*** Opening DATA TO USE ***

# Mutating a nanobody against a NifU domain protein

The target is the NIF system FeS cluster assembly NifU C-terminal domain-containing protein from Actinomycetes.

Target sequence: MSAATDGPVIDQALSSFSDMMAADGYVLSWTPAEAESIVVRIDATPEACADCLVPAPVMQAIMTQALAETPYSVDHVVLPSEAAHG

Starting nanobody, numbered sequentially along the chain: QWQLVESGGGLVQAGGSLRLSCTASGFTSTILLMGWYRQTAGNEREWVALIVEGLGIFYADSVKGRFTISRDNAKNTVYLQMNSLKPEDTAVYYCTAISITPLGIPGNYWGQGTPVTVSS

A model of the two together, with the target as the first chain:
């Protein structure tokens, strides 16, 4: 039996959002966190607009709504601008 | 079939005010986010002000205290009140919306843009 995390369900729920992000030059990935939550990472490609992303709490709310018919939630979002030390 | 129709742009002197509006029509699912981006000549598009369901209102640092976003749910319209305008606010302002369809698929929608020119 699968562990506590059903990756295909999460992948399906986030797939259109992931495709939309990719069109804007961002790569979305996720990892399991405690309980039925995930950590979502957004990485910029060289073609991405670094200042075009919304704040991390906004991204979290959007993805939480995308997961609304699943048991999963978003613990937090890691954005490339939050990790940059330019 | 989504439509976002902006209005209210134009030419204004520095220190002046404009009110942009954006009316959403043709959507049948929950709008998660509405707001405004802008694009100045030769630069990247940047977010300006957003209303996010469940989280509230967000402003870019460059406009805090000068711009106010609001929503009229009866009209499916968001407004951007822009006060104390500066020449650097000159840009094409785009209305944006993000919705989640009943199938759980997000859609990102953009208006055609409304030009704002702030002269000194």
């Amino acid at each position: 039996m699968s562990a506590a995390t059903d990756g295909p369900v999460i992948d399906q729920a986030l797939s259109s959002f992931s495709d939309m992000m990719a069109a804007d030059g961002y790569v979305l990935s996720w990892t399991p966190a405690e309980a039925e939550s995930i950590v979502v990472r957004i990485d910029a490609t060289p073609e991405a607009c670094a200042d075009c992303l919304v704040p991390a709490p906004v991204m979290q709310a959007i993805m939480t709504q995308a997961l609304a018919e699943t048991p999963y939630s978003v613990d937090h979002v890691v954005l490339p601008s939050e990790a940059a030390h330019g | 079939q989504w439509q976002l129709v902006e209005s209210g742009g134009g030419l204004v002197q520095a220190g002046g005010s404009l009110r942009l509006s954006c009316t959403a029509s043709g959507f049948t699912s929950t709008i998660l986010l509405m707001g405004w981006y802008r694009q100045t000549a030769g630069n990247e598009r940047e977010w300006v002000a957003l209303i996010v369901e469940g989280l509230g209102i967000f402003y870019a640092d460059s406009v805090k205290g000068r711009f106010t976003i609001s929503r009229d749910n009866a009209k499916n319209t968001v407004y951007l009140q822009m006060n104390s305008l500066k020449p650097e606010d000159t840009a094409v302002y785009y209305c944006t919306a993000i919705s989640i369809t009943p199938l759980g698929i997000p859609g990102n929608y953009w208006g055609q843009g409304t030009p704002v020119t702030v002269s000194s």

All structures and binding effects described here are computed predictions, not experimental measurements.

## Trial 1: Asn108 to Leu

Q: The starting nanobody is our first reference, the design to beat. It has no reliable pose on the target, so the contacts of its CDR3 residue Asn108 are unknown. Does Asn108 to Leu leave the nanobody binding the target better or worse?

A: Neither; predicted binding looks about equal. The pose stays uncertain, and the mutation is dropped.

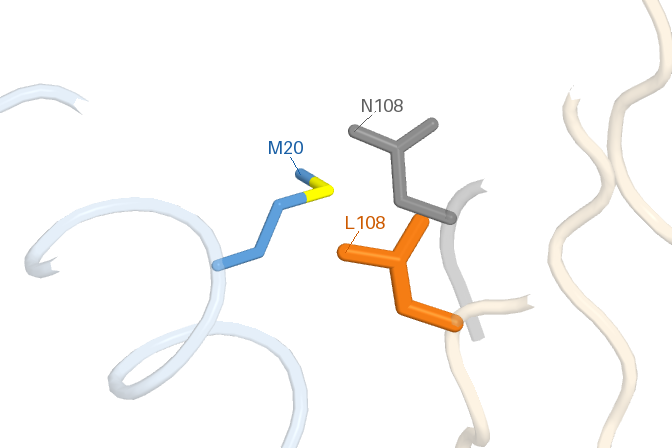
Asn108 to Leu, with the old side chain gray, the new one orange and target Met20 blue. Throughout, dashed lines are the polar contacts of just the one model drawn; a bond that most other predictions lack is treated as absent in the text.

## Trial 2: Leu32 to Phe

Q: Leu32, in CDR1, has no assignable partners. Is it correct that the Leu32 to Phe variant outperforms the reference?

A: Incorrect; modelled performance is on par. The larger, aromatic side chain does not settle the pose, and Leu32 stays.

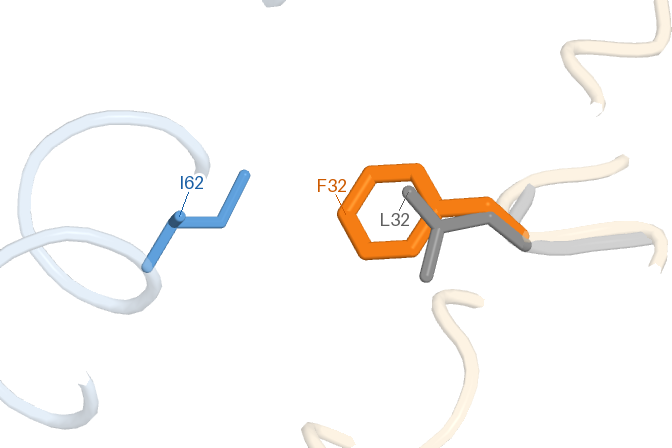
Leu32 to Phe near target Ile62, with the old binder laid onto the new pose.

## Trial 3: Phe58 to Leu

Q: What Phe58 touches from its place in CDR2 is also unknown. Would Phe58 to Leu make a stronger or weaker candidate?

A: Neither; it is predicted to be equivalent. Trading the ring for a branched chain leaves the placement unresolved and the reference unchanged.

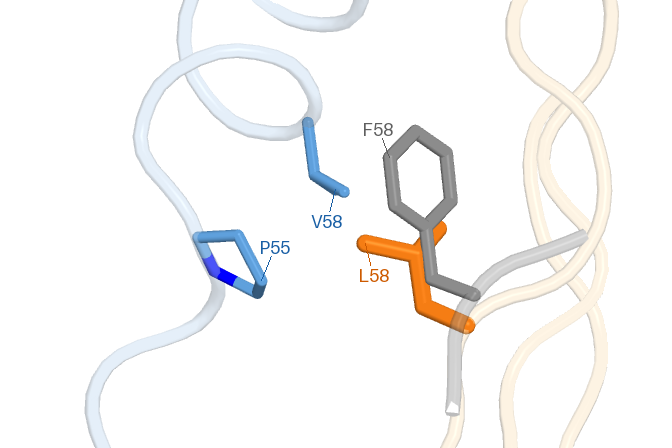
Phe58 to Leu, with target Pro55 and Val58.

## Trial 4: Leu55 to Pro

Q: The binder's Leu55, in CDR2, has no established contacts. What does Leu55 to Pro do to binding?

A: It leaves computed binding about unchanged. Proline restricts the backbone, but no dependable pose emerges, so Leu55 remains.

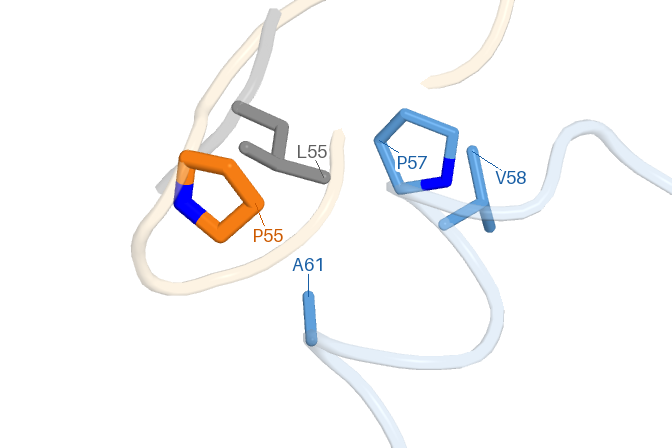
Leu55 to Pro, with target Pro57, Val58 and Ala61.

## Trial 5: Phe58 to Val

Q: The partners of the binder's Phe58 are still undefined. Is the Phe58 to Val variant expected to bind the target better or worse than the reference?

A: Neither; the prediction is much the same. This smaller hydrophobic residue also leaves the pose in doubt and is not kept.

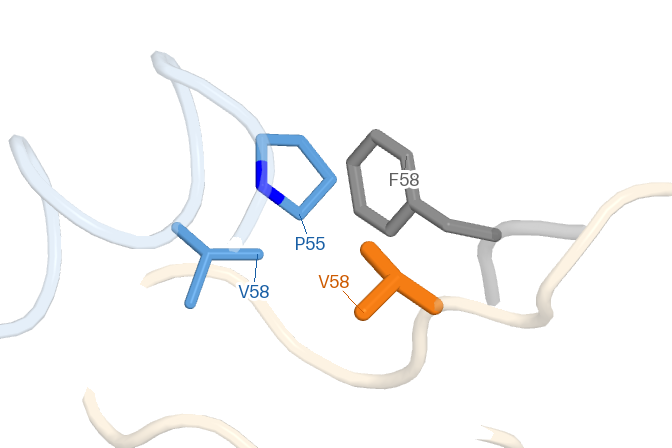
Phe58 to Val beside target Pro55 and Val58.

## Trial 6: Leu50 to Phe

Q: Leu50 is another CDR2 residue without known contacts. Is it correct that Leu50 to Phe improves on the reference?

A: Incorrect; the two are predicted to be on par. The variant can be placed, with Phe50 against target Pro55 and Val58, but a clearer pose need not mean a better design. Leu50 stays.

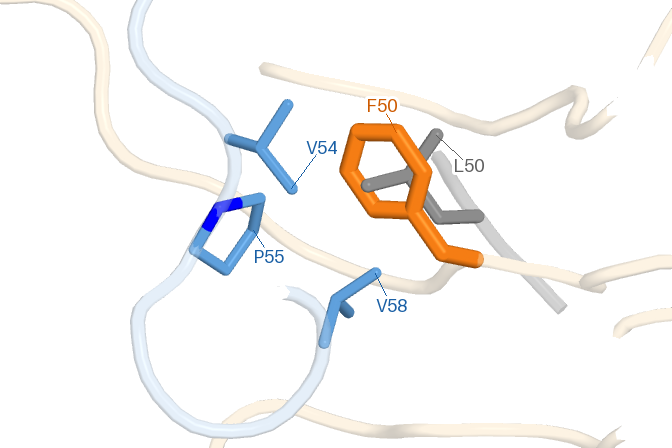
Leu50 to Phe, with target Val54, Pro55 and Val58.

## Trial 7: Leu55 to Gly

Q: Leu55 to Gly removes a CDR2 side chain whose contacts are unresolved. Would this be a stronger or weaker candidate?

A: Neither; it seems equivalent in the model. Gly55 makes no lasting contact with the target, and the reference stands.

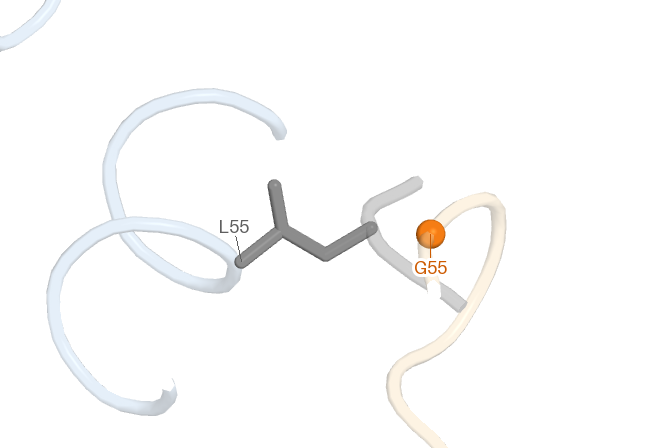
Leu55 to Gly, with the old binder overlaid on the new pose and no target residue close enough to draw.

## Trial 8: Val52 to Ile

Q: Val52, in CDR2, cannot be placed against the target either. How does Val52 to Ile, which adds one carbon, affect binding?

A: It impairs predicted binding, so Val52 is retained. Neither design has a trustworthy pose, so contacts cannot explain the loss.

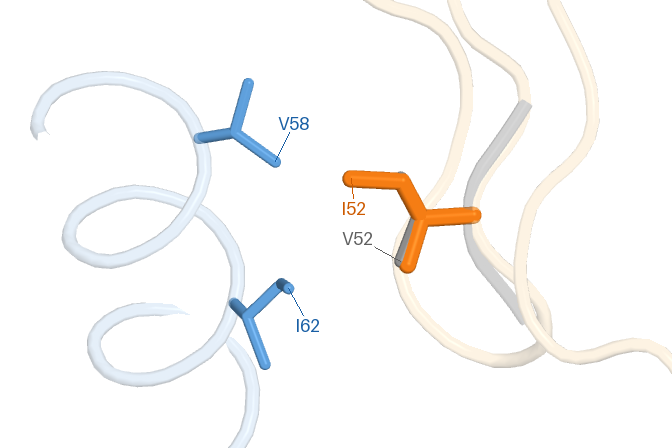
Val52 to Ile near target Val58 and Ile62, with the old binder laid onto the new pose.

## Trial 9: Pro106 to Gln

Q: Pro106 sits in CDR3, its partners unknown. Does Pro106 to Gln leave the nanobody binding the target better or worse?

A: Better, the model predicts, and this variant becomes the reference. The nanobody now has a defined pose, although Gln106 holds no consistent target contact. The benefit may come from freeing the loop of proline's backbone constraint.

*** Closing DATA TO USE ***

WORK REQUEST: Exact copy, pictures excluded: every line above from the one containing "## Trial 2: Leu32 to Phe" to the one containing "A: Neither; it seems", inclusive, and nothing more.

ANSWER AREA:
## Trial 2: Leu32 to Phe

Q: Leu32, in CDR1, has no assignable partners. Is it correct that the Leu32 to Phe variant outperforms the reference?

A: Incorrect; modelled performance is on par. The larger, aromatic side chain does not settle the pose, and Leu32 stays.

Leu32 to Phe near target Ile62, with the old binder laid onto the new pose.

## Trial 3: Phe58 to Leu

Q: What Phe58 touches from its place in CDR2 is also unknown. Would Phe58 to Leu make a stronger or weaker candidate?

A: Neither; it is predicted to be equivalent. Trading the ring for a branched chain leaves the placement unresolved and the reference unchanged.

Phe58 to Leu, with target Pro55 and Val58.

## Trial 4: Leu55 to Pro

Q: The binder's Leu55, in CDR2, has no established contacts. What does Leu55 to Pro do to binding?

A: It leaves computed binding about unchanged. Proline restricts the backbone, but no dependable pose emerges, so Leu55 remains.

Leu55 to Pro, with target Pro57, Val58 and Ala61.

## Trial 5: Phe58 to Val

Q: The partners of the binder's Phe58 are still undefined. Is the Phe58 to Val variant expected to bind the target better or worse than the reference?

A: Neither; the prediction is much the same. This smaller hydrophobic residue also leaves the pose in doubt and is not kept.

Phe58 to Val beside target Pro55 and Val58.

## Trial 6: Leu50 to Phe

Q: Leu50 is another CDR2 residue without known contacts. Is it correct that Leu50 to Phe improves on the reference?

A: Incorrect; the two are predicted to be on par. The variant can be placed, with Phe50 against target Pro55 and Val58, but a clearer pose need not mean a better design. Leu50 stays.

Leu50 to Phe, with target Val54, Pro55 and Val58.

## Trial 7: Leu55 to Gly

Q: Leu55 to Gly removes a CDR2 side chain whose contacts are unresolved. Would this be a stronger or weaker candidate?

A: Neither; it seems equivalent in the model. Gly55 makes no lasting contact with the target, and the reference stands.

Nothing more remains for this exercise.